Une lâcheté collective

Le 14 décembre 2000, l’Assemblée nationale du Québec, sur la base d’un sous-entendu, d’un ouï-dire fallacieux, a condamné publiquement et à l’unanimité Yves Michaud, sacrifié gratuitement au délire du Parlement appelé à procéder à un harcèlement et à un lynchage téléguidé.
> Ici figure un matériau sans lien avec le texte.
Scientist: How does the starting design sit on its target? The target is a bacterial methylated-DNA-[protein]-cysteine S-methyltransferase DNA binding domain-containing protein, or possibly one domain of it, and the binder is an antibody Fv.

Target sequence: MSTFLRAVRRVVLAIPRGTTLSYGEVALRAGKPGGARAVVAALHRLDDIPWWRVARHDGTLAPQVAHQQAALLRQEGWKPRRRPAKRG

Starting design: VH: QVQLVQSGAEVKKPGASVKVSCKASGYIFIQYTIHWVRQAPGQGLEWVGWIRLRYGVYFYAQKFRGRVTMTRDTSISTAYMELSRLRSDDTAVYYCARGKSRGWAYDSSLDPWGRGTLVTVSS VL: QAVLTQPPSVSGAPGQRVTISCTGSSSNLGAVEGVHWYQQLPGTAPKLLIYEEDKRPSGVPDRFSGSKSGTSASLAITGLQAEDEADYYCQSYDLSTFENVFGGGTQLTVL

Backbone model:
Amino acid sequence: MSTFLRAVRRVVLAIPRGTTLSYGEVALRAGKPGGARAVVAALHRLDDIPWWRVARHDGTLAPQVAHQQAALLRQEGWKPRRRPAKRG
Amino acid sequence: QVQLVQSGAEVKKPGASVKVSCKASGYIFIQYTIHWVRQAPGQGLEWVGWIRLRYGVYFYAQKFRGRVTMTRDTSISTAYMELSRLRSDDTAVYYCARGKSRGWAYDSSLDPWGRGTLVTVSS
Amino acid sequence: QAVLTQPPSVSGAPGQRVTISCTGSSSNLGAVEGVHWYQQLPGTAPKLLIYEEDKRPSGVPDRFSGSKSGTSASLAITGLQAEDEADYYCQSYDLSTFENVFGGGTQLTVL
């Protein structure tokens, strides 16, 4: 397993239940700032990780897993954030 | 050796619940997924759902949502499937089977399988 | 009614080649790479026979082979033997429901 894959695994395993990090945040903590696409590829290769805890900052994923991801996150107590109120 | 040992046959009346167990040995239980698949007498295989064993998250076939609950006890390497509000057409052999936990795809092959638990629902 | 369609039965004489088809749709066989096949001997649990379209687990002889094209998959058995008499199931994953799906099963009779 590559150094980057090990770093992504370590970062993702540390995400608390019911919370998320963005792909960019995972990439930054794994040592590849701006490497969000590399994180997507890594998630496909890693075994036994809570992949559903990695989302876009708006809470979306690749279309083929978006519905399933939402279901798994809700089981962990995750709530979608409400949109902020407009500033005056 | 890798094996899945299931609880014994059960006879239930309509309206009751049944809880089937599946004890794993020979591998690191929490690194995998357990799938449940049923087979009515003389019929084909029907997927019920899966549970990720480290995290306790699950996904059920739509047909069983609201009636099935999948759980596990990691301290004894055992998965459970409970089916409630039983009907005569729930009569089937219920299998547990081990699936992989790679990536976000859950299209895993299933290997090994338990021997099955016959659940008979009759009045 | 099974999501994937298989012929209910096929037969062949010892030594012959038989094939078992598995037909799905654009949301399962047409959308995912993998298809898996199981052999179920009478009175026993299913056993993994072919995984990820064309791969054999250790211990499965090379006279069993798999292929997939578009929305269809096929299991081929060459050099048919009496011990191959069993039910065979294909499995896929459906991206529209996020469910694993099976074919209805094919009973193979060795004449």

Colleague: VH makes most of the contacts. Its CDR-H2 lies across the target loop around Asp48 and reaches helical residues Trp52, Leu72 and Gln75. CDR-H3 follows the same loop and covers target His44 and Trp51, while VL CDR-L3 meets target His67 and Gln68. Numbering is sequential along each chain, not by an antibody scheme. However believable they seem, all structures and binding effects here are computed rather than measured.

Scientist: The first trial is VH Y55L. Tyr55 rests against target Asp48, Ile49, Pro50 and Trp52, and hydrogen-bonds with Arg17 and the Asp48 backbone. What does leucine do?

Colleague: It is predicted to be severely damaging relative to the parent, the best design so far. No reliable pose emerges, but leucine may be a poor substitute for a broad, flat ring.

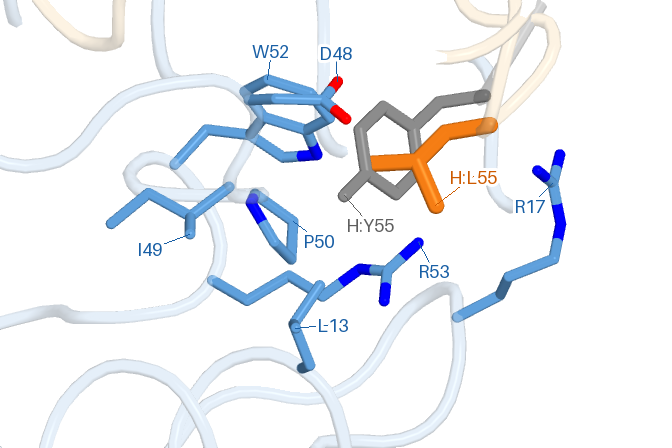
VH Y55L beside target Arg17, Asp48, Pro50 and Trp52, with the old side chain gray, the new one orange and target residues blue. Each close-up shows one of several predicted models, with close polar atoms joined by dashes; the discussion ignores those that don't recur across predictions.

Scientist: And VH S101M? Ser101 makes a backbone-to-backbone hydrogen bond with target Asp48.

Depuis, l’Assemblée refuse de prendre acte de son profond égarement. Attend-elle que toutes les personnes impliquées aient quitté ce monde avant de laver l’honneur de la victime, le sien et le nôtre? Préfère-t-elle perpétuer sa lâcheté collective? Elle ne peut se défiler parce que des personnes étaient absentes au moment des faits. Il ne s’agissait pas d’une loi, mais d’une sanction au mépris de la règle de droit la plus élémentaire. La discipline de parti, la solidarité ministérielle et un pouvoir dictatorial, la primauté ministérielle ont été utilisés comme armes destructrices afin d’obtenir l’unanimité. Un acte d’une violence inouïe, malvenue et d’une répugnance sans nom.

Certaines personnes ont présenté des excuses individuelles à M. Michaud. Beaucoup d’autres sont restées muettes. Je ne m’y attarderai pas. Mais l’Institution, elle, ne peut s’éviter des excuses. La lâcheté n’a pas été qu’individuelle, elle a été collective.

Des élections s’annoncent. L’Assemblée nationale s’amendera-t-elle unanimement, sans le moindre compromis ni restriction mentale avant les élections, ou restera-t-elle aux prises avec ses démons et nous gardera-t-elle encore indéfiniment dans la honte? Libellé proposé : «Que l’Assemblée nationale présente unanimement ses excuses à M. Yves Michaud pour le traitement qu’elle lui a fait subir et ses conséquences. Qu’elle présente également ses excuses à toute la population.»

En espérant qu’en tant qu’Institution, vous vous libérerez de cette lâcheté, et chacun de nous par le fait même, afin de préserver l’honneur des parlementaires qui ont fait l’histoire de ce parlement, afin de nous redonner le goût et la fierté d’aller voter à nouveau.